### WORK ITEM
Take the lines below from the first through the one that contains "The predicted pose" and copy them exactly.

### LISTED ENTRIES
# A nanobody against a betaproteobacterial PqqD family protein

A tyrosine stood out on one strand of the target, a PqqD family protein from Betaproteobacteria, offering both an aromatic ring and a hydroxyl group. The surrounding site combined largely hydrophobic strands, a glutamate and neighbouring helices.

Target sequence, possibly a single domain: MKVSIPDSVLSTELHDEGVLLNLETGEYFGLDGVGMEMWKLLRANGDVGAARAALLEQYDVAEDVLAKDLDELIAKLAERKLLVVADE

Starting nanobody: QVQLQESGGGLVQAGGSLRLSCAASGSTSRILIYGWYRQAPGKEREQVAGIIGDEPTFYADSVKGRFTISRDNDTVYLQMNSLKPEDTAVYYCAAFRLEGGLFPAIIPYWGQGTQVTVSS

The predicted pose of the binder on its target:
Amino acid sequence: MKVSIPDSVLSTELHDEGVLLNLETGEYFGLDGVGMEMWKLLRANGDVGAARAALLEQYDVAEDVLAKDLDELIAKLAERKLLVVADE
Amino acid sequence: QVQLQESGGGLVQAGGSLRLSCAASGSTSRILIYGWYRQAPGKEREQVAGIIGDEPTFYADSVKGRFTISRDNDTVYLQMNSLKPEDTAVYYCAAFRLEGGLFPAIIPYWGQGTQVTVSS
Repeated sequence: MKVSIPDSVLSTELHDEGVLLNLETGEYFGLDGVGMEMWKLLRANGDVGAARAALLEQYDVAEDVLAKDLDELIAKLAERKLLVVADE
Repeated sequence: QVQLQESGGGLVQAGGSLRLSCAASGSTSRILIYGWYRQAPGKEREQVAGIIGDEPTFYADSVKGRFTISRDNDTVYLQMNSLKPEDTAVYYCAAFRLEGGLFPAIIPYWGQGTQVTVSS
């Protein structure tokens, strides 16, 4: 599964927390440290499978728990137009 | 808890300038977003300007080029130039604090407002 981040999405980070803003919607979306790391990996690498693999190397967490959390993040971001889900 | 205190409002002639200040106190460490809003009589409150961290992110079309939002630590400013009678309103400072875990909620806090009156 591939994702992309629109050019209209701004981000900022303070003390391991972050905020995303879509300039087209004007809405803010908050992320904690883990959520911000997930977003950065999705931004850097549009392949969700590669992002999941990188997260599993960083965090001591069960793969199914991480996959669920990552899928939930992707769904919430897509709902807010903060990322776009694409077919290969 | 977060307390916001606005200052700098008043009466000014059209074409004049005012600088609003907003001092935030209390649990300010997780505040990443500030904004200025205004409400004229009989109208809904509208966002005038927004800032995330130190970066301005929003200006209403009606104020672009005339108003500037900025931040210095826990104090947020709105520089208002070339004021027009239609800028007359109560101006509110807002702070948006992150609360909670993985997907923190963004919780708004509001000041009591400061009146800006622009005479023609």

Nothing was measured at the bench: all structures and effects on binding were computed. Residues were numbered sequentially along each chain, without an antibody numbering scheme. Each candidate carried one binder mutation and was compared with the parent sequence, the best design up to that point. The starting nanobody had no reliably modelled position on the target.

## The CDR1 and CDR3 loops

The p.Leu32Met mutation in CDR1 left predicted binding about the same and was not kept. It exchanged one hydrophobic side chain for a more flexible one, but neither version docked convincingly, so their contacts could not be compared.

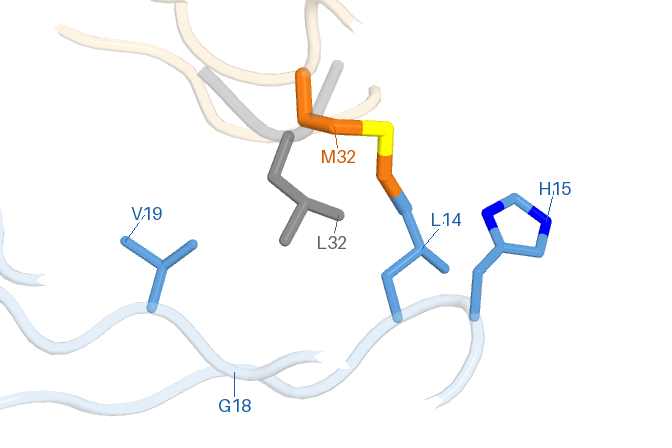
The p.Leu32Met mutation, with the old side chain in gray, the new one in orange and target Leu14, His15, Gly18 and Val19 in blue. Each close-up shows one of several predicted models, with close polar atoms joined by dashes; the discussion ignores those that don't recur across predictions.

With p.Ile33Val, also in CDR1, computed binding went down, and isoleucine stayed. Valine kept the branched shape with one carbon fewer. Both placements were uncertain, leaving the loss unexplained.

### TASK ANSWER
# A nanobody against a betaproteobacterial PqqD family protein

A tyrosine stood out on one strand of the target, a PqqD family protein from Betaproteobacteria, offering both an aromatic ring and a hydroxyl group. The surrounding site combined largely hydrophobic strands, a glutamate and neighbouring helices.

Target sequence, possibly a single domain: MKVSIPDSVLSTELHDEGVLLNLETGEYFGLDGVGMEMWKLLRANGDVGAARAALLEQYDVAEDVLAKDLDELIAKLAERKLLVVADE

Starting nanobody: QVQLQESGGGLVQAGGSLRLSCAASGSTSRILIYGWYRQAPGKEREQVAGIIGDEPTFYADSVKGRFTISRDNDTVYLQMNSLKPEDTAVYYCAAFRLEGGLFPAIIPYWGQGTQVTVSS

The predicted pose of the binder on its target:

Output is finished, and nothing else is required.